• TASK DETAILS:
Where "MKLKPKFKLWLEMDGKPIIGEGKADLLMEIYETGSLSAAARNLNISYRHAHEMVSELNERCGMEIIATEVGGASGGGTRLTKKGRKLVESYLAMKDGLENWLESQTI" appears in a line of the entries below, that line should be copied.

• STUDY MATERIAL:

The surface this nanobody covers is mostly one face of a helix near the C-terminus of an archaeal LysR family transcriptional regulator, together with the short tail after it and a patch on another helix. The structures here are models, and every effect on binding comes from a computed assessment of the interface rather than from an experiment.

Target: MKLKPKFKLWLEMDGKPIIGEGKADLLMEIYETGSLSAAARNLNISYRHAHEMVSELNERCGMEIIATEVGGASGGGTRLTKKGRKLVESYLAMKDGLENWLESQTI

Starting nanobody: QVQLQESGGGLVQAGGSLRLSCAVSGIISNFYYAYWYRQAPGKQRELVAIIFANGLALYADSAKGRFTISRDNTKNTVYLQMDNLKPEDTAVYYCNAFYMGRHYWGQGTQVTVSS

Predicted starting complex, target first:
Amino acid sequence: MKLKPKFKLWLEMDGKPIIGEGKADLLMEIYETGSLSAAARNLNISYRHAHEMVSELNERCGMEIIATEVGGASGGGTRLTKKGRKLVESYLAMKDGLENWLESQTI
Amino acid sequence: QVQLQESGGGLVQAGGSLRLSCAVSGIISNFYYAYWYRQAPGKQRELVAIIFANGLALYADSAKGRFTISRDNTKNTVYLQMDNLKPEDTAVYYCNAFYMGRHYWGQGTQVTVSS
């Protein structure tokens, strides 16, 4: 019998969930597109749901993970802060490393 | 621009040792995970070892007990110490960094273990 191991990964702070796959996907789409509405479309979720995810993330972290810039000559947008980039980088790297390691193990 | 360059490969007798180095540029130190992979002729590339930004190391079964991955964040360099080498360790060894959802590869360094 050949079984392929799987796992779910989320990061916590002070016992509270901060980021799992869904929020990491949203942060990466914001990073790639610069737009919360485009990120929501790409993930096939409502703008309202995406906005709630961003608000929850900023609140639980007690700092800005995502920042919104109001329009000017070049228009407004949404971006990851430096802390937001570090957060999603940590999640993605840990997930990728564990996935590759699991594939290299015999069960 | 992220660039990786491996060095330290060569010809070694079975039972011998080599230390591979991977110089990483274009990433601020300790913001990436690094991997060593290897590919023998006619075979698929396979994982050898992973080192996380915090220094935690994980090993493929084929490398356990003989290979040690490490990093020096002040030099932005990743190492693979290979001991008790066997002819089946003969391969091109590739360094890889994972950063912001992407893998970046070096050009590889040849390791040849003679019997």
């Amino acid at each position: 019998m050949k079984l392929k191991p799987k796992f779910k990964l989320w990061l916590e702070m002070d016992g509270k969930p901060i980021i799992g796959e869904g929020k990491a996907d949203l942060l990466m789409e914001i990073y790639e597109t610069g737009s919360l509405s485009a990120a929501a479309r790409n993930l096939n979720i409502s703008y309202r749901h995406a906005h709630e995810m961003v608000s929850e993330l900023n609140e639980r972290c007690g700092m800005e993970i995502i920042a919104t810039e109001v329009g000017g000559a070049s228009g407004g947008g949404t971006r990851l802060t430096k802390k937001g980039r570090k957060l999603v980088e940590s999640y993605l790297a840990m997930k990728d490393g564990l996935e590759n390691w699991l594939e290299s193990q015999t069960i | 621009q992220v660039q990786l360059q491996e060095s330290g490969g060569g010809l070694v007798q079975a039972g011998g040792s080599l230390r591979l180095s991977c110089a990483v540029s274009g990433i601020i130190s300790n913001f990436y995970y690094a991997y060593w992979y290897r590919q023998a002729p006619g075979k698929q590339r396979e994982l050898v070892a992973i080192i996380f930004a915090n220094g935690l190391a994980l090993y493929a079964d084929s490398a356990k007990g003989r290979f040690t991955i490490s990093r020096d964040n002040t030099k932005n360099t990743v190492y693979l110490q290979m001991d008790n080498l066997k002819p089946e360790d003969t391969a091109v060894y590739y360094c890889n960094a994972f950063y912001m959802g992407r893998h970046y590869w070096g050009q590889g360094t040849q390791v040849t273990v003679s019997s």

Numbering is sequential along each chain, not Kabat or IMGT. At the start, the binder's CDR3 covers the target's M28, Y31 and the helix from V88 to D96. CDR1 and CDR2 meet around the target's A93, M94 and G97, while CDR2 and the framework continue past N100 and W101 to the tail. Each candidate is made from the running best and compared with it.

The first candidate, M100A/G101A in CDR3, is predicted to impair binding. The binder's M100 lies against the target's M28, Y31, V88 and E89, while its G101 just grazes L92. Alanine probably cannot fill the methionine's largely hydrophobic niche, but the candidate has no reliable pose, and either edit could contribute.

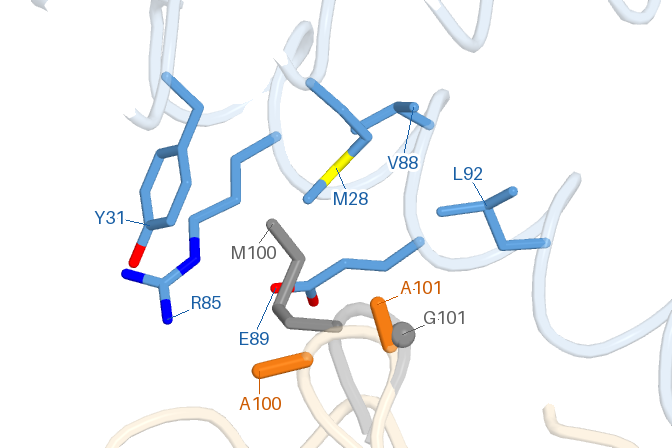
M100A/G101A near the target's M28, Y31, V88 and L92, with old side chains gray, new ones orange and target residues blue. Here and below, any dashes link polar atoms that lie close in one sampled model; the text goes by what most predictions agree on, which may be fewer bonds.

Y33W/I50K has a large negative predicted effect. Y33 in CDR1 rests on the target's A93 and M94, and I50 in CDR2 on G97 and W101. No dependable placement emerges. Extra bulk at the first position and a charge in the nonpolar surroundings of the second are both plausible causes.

• SOLVED EXERCISE:
Target: MKLKPKFKLWLEMDGKPIIGEGKADLLMEIYETGSLSAAARNLNISYRHAHEMVSELNERCGMEIIATEVGGASGGGTRLTKKGRKLVESYLAMKDGLENWLESQTI
Amino acid sequence: MKLKPKFKLWLEMDGKPIIGEGKADLLMEIYETGSLSAAARNLNISYRHAHEMVSELNERCGMEIIATEVGGASGGGTRLTKKGRKLVESYLAMKDGLENWLESQTI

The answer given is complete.